DIA-ME is just a name for how literally everyone processes single cell DIA data. We know library free isn't as good as library. And we know that it really doesn't make sense to look for transcription factors in global single cell data. Not even the marketing releases at ASMS have claimed to get to proteins at 10 copies/cell and - oh boy - there are some slide decks from ASMS 2022 that no one has published yet...and not just because I'm reviewing every other SCP paper and limping around punching things while typing anonymous snarky things (I'd rather write snarky things where everyone knows who I am and why). So you run 100 or 200 of your cells on your super sensitive new instrument and you make a library out of that data. Maybe you do that 10 times. Then you analyze your single cells against that library. Works great. Walkthrough here for 2 popular programs. 

However - we're all largely doing that because you've got to get 1,000 proteins/cell to get your paper published in a Nature family journal. How much does using these sample specific libraries effect our results and the biological findings? 

That's the gold in the method of this paper. These authors painstakingly disect it with spike ins and different library loads and it's all very telling. They use 5 cell and 20 cell and 100 cell libraries and on and on. 

If you're interested you can read it. I'm adding it to my reference folder for later. 

THEN - the paper gets cool. Forget the mass spec stuff - this group takes some U-2 OS cells which are one of the best studied cell lines for understanding circadian rhythm (smart! stealing this idea for some targeted stuff coming up) and they hit the cells with Interferon gamma. I don't know how to make the funny greek letter thing. 
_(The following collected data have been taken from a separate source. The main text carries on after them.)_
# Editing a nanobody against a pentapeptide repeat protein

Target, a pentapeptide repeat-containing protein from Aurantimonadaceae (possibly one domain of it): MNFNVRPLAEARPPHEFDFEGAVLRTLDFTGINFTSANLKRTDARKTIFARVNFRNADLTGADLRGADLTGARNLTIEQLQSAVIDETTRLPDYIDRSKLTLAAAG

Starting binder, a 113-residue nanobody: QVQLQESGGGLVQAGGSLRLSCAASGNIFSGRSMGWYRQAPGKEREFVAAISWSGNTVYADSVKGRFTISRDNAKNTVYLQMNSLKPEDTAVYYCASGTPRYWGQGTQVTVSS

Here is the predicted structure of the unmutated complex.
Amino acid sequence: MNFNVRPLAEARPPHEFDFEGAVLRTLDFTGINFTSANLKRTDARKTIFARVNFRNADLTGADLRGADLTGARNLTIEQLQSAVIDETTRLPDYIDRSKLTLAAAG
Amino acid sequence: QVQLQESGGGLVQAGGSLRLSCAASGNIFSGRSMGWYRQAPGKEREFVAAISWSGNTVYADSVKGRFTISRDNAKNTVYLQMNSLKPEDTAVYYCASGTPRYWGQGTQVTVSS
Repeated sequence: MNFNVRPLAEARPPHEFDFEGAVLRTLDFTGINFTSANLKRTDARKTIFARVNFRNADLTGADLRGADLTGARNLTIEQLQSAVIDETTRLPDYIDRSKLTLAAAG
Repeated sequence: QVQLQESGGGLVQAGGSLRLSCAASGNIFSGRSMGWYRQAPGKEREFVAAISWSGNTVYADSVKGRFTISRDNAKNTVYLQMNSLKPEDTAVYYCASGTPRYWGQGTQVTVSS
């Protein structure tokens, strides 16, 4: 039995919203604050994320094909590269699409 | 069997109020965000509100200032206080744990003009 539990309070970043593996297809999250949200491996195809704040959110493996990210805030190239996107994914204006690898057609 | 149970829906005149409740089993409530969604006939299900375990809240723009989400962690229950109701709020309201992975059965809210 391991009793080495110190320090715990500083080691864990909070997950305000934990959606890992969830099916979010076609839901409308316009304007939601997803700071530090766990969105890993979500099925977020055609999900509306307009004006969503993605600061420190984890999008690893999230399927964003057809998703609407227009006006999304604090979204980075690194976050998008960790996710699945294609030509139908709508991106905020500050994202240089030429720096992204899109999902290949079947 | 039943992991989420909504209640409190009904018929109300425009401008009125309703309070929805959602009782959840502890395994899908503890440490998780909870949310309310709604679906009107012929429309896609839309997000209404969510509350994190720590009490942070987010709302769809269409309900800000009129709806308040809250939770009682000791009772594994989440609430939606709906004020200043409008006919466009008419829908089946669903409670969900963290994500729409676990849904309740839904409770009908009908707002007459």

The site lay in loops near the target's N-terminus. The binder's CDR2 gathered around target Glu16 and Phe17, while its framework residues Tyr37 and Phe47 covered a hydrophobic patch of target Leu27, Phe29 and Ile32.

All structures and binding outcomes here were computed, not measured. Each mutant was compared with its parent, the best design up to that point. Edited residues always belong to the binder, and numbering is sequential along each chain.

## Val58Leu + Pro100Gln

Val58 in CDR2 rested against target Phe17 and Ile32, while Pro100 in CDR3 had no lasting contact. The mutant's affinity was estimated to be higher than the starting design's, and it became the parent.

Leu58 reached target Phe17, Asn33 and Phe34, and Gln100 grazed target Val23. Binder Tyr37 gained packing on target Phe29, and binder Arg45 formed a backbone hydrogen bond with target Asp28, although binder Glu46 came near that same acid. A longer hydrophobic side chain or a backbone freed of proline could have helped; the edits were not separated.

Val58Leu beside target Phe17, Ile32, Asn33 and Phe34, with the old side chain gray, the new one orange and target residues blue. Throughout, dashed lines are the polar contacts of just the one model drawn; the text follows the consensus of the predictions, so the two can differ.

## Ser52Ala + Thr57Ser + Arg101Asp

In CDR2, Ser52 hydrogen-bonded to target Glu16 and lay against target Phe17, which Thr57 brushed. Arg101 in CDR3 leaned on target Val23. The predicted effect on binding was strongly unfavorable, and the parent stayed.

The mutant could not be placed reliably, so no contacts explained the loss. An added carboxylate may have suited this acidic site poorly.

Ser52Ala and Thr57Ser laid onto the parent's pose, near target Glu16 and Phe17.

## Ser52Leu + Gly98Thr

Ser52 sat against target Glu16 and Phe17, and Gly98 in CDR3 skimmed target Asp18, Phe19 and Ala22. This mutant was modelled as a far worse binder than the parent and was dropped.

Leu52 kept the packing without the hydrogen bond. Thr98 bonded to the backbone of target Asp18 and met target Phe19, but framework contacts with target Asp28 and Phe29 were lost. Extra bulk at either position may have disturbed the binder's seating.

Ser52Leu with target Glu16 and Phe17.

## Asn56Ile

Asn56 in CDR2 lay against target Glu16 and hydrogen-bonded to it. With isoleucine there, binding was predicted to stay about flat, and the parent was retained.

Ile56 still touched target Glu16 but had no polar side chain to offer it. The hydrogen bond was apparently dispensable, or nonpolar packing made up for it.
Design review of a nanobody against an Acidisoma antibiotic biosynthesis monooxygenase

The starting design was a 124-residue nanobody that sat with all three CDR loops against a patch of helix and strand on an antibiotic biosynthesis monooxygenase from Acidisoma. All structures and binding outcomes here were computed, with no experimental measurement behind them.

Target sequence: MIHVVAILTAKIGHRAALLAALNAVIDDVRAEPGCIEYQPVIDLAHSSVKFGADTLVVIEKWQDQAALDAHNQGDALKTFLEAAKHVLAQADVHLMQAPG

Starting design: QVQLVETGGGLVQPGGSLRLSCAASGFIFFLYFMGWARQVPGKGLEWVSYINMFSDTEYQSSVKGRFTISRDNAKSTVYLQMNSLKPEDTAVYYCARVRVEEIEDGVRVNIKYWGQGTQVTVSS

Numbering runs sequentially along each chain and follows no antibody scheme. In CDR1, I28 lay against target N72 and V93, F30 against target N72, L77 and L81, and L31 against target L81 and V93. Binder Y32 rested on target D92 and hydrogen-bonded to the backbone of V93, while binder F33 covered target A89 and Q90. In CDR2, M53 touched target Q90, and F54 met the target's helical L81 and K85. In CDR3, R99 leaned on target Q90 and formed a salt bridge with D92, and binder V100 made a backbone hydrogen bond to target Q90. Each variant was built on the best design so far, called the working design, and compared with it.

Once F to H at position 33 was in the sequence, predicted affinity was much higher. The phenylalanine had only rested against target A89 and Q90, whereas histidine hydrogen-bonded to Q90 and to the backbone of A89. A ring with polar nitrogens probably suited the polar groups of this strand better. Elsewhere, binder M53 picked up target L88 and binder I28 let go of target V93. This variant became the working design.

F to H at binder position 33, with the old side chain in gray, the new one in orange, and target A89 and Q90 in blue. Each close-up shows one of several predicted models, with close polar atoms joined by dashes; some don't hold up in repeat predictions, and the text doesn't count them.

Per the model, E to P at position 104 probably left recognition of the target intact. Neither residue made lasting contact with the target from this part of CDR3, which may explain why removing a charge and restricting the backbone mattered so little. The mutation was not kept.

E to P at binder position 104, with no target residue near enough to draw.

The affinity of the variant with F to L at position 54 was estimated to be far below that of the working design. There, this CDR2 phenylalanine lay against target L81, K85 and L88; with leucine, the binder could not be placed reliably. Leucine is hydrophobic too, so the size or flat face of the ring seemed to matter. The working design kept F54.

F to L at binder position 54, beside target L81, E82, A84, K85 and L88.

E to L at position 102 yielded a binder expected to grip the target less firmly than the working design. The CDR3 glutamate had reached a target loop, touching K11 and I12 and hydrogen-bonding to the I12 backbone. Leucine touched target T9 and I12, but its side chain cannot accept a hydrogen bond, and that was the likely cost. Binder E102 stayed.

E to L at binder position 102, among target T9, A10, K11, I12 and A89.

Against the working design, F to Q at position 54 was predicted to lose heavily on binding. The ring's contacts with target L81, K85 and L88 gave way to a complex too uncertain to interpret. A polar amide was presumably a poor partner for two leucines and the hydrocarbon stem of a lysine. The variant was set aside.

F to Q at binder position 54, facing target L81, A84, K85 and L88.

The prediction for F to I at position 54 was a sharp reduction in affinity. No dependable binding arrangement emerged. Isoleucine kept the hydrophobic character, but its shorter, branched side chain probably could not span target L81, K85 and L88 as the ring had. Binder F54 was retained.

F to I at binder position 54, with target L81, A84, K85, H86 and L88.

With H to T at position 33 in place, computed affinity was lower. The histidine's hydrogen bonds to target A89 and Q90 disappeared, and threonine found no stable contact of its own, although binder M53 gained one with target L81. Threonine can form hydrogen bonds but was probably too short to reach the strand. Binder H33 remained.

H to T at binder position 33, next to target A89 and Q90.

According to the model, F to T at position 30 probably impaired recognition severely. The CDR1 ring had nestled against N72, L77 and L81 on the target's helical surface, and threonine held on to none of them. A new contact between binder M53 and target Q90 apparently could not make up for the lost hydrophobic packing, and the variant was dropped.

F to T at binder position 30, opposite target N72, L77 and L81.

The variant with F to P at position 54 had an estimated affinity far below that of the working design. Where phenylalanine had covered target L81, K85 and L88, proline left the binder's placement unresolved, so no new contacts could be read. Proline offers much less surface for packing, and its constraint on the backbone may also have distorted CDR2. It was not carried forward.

And - no real surprise to anyone who has seen a control/dose response thing in single cells - they identify 2 very different populations of cells. In fact, the two populations appear to be almost entirely opposite in their response! There isn't as much on this as you might hope from the biology side, but it's still cool. Would we want every single one of our cells to go into a pro-inflammatory response? Probaby not! Most adult humans I know are doing everything they possibly can to reduce inflammation whenever possible because that stuff is gross and toxic. 

It drives home how important it is for eukaryotic cells that not every cell is going into a full out inflammation cascade when messed up cells derived from a cancer patient and grown in plastic since 1964(!!!) are exhibiting a bimodal response. I was snarky at the beginning of this post, but I think it's both an important and very interesting study, as well as both visually pretty and well organized.